• _Work to complete_
Output each line of the data word for word, from the first through the line that holds "structure tokens, strides", and leave off whatever follows.
[Supplied data — start]
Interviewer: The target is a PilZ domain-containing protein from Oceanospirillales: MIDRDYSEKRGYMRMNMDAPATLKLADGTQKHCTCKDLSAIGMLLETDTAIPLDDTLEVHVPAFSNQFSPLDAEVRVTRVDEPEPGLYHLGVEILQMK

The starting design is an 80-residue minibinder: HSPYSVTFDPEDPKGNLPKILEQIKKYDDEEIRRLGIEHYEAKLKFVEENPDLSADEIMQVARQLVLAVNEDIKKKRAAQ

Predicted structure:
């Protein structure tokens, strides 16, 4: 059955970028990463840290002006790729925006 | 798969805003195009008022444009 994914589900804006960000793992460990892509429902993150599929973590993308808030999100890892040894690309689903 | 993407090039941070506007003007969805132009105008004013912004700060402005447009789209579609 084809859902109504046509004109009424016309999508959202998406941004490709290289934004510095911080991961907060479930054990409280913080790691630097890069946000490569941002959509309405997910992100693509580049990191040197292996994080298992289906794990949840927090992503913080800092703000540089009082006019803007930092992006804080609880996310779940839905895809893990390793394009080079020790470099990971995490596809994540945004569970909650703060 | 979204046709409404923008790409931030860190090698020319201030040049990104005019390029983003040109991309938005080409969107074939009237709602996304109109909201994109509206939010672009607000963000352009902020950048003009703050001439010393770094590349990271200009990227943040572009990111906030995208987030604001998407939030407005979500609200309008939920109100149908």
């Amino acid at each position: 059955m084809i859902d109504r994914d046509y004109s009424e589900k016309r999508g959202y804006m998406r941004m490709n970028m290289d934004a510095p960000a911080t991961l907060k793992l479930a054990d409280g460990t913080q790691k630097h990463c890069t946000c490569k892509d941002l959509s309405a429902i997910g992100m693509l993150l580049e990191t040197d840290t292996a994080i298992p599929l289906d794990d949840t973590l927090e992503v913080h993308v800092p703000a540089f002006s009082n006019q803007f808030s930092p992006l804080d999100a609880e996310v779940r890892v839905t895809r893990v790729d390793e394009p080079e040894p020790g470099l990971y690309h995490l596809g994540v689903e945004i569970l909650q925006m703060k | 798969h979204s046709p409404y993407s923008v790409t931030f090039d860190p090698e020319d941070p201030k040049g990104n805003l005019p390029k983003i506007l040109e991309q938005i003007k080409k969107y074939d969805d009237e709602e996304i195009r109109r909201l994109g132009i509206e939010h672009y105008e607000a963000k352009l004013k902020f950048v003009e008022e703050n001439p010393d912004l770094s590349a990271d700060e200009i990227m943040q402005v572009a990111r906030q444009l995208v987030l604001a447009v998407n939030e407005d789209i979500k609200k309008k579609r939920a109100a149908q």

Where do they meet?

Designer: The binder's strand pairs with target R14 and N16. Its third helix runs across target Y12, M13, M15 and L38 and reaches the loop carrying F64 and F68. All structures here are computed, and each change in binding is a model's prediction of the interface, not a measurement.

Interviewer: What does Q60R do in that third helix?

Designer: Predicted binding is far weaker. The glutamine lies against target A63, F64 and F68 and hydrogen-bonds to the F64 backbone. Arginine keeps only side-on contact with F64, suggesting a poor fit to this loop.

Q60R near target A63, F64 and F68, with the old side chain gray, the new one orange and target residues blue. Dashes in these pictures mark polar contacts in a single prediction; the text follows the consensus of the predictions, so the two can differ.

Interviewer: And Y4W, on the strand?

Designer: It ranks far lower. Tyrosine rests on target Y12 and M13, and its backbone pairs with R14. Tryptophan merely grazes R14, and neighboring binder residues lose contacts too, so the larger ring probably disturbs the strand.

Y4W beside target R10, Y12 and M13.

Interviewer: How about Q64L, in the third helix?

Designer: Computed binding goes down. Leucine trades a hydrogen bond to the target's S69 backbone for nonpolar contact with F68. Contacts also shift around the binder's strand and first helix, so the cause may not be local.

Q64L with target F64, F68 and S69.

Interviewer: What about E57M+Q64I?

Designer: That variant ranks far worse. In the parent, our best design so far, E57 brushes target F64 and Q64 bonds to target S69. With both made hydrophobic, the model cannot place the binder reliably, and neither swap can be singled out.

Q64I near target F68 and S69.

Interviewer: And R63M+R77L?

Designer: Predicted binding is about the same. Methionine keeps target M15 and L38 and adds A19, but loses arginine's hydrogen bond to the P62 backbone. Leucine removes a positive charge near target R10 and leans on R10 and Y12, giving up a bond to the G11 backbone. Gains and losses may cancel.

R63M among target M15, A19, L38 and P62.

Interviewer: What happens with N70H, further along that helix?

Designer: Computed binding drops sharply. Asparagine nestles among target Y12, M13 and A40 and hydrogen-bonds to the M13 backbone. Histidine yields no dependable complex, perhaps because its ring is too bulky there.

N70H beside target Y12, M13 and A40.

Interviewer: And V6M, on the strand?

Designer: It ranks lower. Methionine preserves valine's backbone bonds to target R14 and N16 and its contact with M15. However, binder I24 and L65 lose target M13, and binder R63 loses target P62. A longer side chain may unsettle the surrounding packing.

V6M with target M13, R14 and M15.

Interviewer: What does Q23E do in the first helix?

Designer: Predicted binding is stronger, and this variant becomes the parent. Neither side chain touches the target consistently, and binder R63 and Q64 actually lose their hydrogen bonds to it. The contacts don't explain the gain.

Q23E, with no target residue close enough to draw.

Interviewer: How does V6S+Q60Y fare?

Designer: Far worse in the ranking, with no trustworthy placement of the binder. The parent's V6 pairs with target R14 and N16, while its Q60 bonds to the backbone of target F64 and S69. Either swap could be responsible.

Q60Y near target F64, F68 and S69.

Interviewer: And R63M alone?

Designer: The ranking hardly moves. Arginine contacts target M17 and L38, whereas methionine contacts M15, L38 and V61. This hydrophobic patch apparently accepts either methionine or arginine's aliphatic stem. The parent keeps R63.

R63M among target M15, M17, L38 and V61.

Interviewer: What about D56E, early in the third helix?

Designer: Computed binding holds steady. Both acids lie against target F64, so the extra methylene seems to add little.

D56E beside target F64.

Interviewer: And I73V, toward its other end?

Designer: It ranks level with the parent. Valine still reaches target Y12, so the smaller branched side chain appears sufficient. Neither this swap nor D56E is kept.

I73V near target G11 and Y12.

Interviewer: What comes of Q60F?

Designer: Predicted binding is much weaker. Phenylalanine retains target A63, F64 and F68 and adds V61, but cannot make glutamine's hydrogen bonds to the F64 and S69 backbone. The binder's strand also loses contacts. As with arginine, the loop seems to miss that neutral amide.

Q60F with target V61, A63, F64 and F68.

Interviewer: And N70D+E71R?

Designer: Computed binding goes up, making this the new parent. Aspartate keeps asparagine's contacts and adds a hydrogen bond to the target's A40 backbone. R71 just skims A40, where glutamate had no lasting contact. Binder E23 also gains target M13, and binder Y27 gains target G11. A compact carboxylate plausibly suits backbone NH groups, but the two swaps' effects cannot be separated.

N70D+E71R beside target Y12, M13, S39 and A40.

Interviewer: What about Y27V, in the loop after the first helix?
[Supplied data — finish]
• _Output of the exercise_
Interviewer: The target is a PilZ domain-containing protein from Oceanospirillales: MIDRDYSEKRGYMRMNMDAPATLKLADGTQKHCTCKDLSAIGMLLETDTAIPLDDTLEVHVPAFSNQFSPLDAEVRVTRVDEPEPGLYHLGVEILQMK

The starting design is an 80-residue minibinder: HSPYSVTFDPEDPKGNLPKILEQIKKYDDEEIRRLGIEHYEAKLKFVEENPDLSADEIMQVARQLVLAVNEDIKKKRAAQ

Predicted structure:
């Protein structure tokens, strides 16, 4: 059955970028990463840290002006790729925006 | 798969805003195009008022444009 994914589900804006960000793992460990892509429902993150599929973590993308808030999100890892040894690309689903 | 993407090039941070506007003007969805132009105008004013912004700060402005447009789209579609 084809859902109504046509004109009424016309999508959202998406941004490709290289934004510095911080991961907060479930054990409280913080790691630097890069946000490569941002959509309405997910992100693509580049990191040197292996994080298992289906794990949840927090992503913080800092703000540089009082006019803007930092992006804080609880996310779940839905895809893990390793394009080079020790470099990971995490596809994540945004569970909650703060 | 979204046709409404923008790409931030860190090698020319201030040049990104005019390029983003040109991309938005080409969107074939009237709602996304109109909201994109509206939010672009607000963000352009902020950048003009703050001439010393770094590349990271200009990227943040572009990111906030995208987030604001998407939030407005979500609200309008939920109100149908």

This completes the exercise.